START Task input
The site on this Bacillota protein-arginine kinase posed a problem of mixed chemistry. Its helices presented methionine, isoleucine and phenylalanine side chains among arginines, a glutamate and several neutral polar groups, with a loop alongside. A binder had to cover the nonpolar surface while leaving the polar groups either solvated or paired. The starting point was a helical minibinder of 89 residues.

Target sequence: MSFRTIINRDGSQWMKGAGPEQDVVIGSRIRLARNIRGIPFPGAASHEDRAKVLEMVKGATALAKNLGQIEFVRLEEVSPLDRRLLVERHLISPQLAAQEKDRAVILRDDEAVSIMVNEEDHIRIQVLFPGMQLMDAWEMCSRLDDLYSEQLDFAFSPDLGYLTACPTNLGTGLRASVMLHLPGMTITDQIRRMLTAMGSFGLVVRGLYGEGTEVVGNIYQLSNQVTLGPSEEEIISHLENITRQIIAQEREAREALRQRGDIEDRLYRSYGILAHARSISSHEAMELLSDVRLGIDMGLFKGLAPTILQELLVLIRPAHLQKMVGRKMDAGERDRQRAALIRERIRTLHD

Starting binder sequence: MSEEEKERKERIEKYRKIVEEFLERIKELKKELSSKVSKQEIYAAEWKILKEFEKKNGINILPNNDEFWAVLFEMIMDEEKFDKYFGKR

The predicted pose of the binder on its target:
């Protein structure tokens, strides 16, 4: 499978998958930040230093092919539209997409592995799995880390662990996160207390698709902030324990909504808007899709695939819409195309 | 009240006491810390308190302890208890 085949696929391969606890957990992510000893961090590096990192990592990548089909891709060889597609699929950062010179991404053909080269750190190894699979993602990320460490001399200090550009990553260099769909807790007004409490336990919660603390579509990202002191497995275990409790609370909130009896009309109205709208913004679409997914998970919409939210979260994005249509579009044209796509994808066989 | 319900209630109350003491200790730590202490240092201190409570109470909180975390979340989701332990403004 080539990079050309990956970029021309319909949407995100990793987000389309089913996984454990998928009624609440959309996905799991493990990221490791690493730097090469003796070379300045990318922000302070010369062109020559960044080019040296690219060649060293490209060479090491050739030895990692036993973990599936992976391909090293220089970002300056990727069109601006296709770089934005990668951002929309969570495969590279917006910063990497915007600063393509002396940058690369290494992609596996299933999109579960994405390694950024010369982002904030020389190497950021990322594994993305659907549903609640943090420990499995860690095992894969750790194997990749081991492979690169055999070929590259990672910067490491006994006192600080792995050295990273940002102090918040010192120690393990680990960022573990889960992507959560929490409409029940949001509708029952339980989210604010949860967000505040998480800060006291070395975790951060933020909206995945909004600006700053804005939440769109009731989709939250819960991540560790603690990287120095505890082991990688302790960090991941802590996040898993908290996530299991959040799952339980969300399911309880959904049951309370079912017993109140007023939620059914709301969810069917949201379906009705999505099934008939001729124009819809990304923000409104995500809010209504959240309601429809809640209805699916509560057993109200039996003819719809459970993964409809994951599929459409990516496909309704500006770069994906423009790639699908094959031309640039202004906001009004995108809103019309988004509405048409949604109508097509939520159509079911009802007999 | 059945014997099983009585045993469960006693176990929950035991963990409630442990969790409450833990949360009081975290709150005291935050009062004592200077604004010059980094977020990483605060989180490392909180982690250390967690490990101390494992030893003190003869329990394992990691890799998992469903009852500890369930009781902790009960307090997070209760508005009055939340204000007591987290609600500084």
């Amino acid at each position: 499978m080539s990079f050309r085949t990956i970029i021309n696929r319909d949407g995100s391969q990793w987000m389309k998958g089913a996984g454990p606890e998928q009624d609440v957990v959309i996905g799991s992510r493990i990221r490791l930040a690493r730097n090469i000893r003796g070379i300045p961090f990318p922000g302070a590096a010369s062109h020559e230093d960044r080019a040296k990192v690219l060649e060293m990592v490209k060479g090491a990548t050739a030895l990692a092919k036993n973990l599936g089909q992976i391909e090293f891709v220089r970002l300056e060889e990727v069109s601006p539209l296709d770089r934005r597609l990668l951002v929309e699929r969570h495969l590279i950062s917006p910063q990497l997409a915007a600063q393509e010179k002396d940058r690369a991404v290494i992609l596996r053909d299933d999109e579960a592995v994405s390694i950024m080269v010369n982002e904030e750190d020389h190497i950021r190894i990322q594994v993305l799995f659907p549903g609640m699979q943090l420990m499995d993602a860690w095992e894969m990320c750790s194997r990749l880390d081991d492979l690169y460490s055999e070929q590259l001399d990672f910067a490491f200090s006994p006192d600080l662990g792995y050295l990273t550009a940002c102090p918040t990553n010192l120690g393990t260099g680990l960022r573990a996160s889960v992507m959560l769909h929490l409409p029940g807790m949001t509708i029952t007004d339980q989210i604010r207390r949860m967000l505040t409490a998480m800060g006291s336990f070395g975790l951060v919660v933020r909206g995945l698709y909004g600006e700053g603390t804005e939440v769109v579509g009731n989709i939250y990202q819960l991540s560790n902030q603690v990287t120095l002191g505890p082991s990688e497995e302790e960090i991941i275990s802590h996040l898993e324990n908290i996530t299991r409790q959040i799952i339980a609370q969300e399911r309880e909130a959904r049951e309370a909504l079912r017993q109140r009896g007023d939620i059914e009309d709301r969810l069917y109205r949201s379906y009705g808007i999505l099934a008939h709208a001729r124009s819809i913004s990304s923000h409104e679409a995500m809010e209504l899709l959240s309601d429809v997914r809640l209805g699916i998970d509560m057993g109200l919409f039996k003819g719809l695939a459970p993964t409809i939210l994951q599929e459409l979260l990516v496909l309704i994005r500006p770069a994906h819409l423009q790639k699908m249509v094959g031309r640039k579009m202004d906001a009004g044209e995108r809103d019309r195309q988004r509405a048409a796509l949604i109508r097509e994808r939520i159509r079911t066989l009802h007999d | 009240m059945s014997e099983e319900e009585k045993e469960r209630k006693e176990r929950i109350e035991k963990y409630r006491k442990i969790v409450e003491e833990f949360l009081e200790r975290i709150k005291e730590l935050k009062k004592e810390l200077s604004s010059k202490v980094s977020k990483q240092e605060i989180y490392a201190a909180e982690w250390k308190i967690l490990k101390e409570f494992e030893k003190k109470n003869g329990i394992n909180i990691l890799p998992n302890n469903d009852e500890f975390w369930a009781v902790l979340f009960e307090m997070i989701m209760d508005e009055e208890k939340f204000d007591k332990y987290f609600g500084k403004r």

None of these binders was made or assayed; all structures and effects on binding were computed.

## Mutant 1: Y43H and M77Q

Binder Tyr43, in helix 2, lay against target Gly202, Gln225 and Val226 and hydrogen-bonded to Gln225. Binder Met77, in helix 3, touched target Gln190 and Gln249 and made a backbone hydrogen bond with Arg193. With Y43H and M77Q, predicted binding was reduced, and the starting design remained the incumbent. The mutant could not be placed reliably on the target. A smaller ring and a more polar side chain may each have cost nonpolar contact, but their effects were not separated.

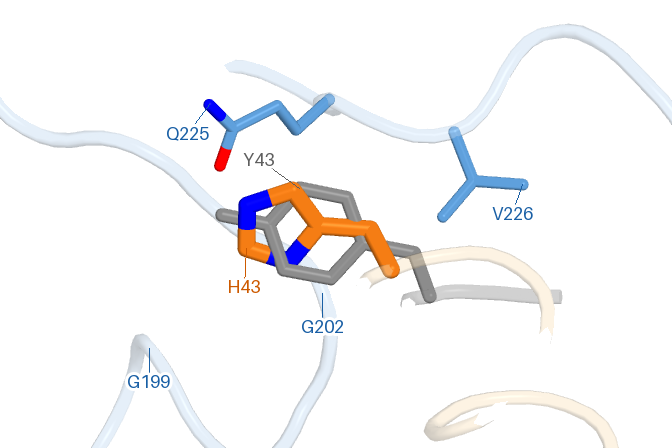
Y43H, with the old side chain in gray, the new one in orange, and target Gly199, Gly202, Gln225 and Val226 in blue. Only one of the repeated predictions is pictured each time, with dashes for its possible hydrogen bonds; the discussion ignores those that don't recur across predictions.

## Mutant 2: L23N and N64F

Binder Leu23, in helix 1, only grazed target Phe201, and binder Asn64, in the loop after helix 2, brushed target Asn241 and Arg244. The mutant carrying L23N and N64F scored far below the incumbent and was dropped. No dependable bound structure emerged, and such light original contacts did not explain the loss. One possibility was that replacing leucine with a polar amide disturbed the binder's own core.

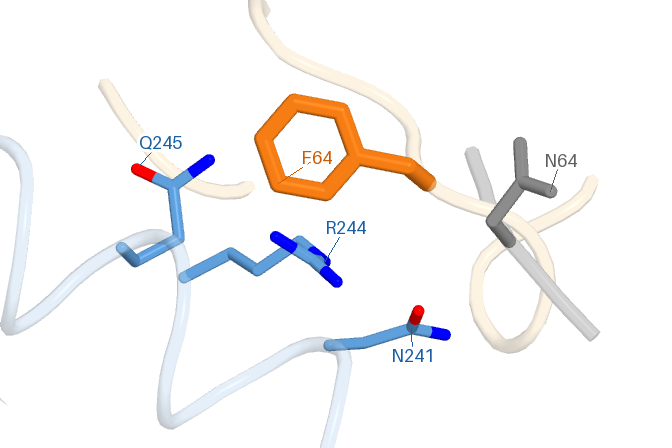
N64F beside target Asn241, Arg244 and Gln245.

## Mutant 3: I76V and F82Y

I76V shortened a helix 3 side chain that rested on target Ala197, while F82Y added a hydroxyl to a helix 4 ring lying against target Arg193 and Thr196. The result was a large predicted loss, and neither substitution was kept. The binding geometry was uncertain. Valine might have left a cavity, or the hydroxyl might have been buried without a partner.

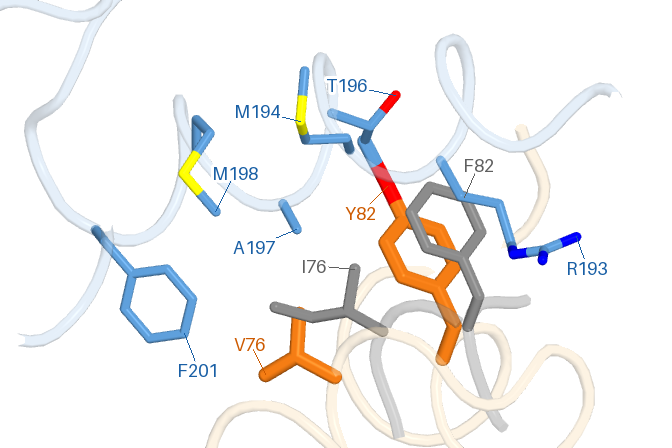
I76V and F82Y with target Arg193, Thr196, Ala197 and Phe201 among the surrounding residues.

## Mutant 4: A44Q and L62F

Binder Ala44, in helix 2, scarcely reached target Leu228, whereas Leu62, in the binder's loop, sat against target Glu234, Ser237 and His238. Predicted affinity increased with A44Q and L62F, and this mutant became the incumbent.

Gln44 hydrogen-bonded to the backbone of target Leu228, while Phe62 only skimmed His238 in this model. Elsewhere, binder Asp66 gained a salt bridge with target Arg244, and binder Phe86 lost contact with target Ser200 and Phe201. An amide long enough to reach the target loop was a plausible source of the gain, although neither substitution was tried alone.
END Task input
§ The problem
Lines from the one above containing "None of these" down to the one containing "## Mutant 2: L23N and N64F" should be transcribed exactly, with both ends kept and no pictures.

§ Answer to this task
None of these binders was made or assayed; all structures and effects on binding were computed.

## Mutant 1: Y43H and M77Q

Binder Tyr43, in helix 2, lay against target Gly202, Gln225 and Val226 and hydrogen-bonded to Gln225. Binder Met77, in helix 3, touched target Gln190 and Gln249 and made a backbone hydrogen bond with Arg193. With Y43H and M77Q, predicted binding was reduced, and the starting design remained the incumbent. The mutant could not be placed reliably on the target. A smaller ring and a more polar side chain may each have cost nonpolar contact, but their effects were not separated.

Y43H, with the old side chain in gray, the new one in orange, and target Gly199, Gly202, Gln225 and Val226 in blue. Only one of the repeated predictions is pictured each time, with dashes for its possible hydrogen bonds; the discussion ignores those that don't recur across predictions.

## Mutant 2: L23N and N64F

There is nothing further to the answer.